Макс и Линда проводили время у стола телекинеза. Дирк и Робин выбрали для себя рубку управления, где они в течение последней недели все чаще уединялись вдвоем. Фран, удобно устроившись в кресле, небрежно перелистывала какую-то толстую книгу, Ортега, как всегда в свободное время, перебирал и переставлял что-то, находясь за стойкой бара. Все было как всегда в эти последние дни их путешествия.

Все, казалось, жили в атмосфере усиливающегося нетерпения, будто в воздухе витало ощущение, предчувствие. Они чувствовали себя подобно клиенту, находящемуся в приемной врача. Ритм жизни Группы, да и сами взаимоотношения в ней, заметно изменились за последнее время. Палмеру было достаточно трудно различить индивидуальные особенности в изменении поведения каждого из солариан, он мог ухватить только общее впечатление, складывающееся из десятка нюансов. В итоге получилось, что Макс и Линда все больше времени проводили в немых беседах друг с другом и не обращали внимания ни на кого вокруг; Робин и Линго стали все чаще прятаться от окружающих и чем дальше, тем дольше становилось их отсутствие; Фран пыталась загрузить себя чтением книг; Ортега чаще слонялся по всему кораблю, вспугивая в укромных уголках уединившихся, не зная, к чему приложить руки.

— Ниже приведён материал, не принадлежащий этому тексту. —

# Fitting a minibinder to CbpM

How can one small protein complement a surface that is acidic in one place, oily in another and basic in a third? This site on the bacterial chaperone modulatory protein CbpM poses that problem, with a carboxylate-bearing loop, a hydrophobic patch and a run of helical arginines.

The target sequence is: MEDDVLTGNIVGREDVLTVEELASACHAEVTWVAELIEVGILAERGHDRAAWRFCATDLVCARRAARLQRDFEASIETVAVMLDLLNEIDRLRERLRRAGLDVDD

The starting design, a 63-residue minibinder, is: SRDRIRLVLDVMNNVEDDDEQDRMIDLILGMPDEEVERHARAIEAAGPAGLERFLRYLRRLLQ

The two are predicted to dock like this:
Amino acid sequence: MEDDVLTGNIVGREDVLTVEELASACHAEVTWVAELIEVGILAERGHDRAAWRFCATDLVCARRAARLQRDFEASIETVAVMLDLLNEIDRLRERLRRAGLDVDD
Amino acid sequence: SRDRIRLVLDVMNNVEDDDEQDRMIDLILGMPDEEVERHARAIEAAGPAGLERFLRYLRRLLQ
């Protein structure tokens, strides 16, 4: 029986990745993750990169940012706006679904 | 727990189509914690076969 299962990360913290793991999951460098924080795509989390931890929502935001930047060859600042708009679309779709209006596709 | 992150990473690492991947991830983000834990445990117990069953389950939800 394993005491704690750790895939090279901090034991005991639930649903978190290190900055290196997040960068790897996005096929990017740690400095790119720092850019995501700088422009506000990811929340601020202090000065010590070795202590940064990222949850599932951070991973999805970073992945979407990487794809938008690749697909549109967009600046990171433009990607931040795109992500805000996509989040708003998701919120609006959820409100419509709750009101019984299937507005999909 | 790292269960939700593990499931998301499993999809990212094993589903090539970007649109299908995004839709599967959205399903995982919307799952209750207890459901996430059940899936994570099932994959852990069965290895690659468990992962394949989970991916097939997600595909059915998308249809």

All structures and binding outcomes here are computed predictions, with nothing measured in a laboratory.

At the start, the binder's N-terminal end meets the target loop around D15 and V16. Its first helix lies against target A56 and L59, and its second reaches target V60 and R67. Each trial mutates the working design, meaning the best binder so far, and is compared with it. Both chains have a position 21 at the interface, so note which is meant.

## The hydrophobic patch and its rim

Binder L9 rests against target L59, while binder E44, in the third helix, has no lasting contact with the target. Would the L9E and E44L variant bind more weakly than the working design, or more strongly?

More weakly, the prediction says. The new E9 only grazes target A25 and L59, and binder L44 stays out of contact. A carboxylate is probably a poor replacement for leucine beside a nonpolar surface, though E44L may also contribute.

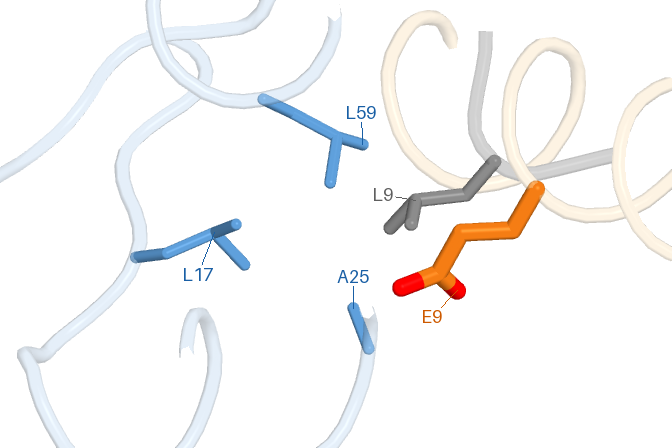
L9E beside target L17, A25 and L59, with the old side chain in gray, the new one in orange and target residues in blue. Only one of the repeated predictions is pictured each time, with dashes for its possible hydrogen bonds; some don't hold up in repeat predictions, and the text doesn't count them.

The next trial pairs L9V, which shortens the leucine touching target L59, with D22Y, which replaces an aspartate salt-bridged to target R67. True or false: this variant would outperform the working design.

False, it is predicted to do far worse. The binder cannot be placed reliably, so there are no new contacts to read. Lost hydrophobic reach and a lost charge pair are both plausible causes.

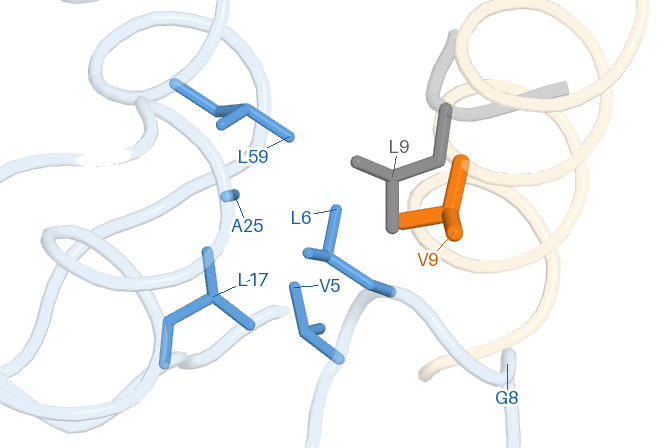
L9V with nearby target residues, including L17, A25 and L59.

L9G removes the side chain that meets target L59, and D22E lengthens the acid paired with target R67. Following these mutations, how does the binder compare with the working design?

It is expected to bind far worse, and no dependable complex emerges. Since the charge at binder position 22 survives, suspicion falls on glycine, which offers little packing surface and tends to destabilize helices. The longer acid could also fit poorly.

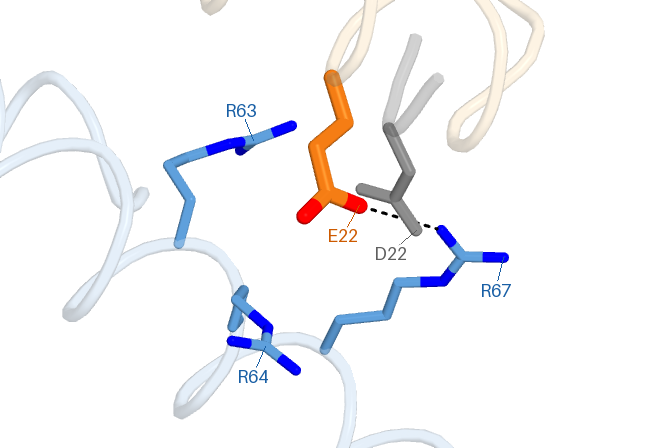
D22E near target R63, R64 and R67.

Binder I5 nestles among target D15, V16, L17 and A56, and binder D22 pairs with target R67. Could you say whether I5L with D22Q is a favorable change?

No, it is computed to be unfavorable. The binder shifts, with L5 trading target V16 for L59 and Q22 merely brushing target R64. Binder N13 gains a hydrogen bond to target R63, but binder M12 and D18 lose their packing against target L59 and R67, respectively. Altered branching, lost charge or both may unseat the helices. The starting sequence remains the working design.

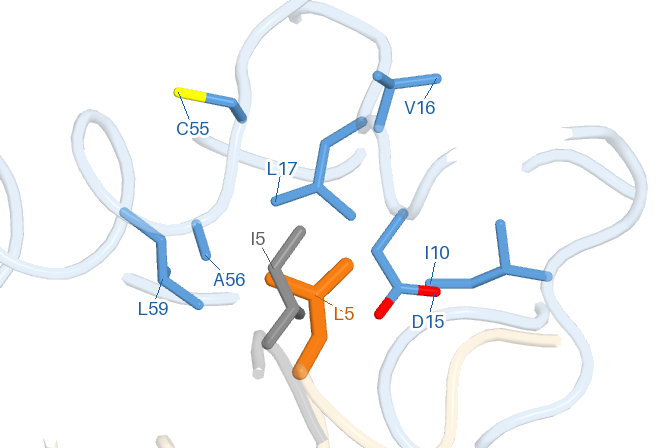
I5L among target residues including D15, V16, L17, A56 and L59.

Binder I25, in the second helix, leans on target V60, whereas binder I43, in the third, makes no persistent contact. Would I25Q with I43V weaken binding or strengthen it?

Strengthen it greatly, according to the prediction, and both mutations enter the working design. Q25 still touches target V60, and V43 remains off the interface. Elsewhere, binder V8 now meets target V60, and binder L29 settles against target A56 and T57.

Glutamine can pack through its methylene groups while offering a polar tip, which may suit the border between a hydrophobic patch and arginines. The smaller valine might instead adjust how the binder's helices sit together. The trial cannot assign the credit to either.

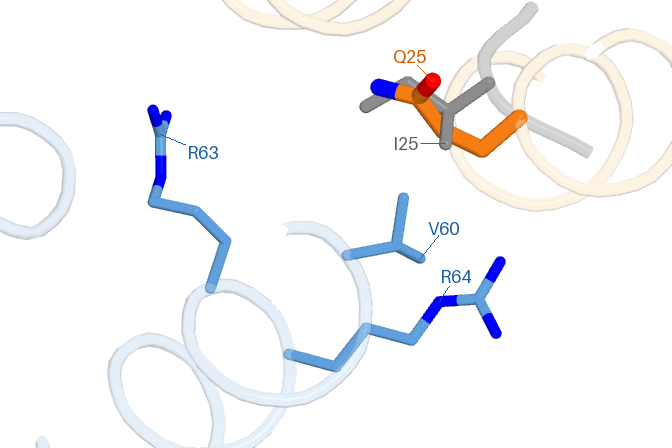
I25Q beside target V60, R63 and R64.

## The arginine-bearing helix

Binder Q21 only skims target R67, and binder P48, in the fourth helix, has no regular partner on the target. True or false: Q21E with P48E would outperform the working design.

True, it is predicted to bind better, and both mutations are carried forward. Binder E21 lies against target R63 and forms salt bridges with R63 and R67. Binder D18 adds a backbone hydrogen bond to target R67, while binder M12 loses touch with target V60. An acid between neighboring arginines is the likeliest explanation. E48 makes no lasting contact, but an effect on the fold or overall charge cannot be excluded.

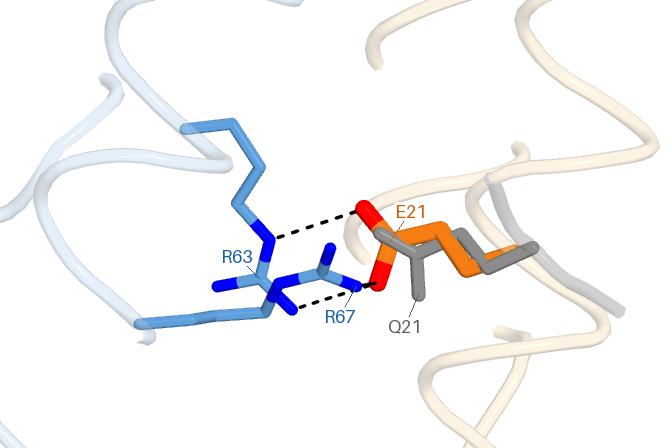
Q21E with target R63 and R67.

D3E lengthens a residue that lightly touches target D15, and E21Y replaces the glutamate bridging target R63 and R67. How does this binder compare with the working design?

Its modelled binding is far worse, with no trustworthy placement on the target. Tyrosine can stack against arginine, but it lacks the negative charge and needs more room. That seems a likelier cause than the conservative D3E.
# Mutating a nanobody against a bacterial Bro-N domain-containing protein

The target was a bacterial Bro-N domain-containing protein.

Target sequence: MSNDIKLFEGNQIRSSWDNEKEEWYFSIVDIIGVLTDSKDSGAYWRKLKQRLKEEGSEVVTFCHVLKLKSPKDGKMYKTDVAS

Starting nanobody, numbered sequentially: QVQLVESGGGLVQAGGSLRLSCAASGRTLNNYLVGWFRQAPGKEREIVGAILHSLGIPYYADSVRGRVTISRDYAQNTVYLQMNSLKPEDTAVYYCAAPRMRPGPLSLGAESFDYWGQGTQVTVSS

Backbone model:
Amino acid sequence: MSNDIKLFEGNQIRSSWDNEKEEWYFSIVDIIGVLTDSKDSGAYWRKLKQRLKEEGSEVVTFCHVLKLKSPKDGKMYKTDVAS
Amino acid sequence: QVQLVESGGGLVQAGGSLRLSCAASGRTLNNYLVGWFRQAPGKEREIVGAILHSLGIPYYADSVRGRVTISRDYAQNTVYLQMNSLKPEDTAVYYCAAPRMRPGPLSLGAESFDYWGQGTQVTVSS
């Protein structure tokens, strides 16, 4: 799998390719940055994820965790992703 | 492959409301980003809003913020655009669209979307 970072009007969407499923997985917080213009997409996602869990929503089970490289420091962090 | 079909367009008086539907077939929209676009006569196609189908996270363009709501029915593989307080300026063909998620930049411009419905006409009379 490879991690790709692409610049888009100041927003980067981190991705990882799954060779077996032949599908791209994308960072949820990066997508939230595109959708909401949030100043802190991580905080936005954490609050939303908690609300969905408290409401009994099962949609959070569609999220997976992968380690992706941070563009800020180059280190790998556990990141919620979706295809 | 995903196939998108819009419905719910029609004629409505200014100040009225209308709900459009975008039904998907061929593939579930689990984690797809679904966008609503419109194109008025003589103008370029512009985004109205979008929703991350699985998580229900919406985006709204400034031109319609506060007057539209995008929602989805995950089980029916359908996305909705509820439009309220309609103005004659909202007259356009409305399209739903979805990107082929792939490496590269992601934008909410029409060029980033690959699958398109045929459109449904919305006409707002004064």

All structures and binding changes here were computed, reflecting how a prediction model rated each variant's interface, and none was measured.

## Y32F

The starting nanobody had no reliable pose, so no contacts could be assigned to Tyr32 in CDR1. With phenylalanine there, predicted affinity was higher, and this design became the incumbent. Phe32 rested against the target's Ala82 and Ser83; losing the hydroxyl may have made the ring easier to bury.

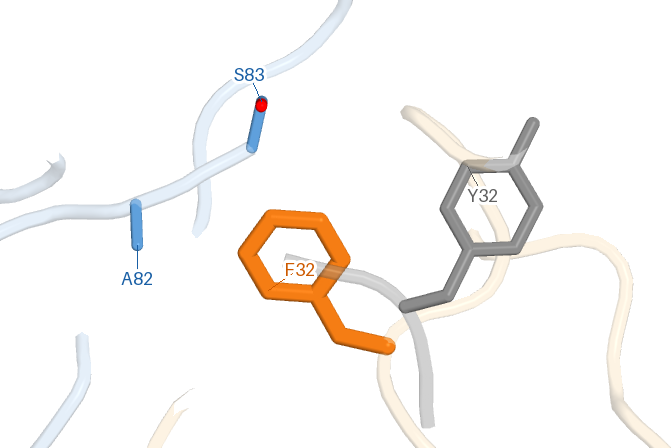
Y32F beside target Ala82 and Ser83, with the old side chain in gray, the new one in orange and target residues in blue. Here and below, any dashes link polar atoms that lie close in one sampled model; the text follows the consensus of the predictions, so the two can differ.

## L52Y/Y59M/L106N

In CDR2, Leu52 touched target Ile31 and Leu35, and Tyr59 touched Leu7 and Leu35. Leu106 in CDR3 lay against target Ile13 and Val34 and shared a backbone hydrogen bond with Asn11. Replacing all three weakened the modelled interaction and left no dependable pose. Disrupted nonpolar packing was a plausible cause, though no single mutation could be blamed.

Однако солариане оставались все так же близки друг другу, как и раньше. Их Группу никоим образом нельзя было считать распавшейся, хотя внешние проявления в поведении каждого из них могли бы вызвать подобную мысль. Джей всей кожей чувствовал это, но не знал, как и чем объяснить происходящее. Может быть, отношения в Группе изменились оттого, что изменились их личные психические и психологические потребности в результате всех перенесенных потрясений? Этого он не знал, но чувствовал, что общий дух единства Группы, дух поддержки, ощущение родного очага остались. Но теперь это был, скорее, дух не молодой жизнерадостной семьи, а пожилой, умудренной опытом жизни, пары, для которой помолчать вдвоем было гораздо важнее и нужнее, чем бесконечное сотрясание воздуха словами.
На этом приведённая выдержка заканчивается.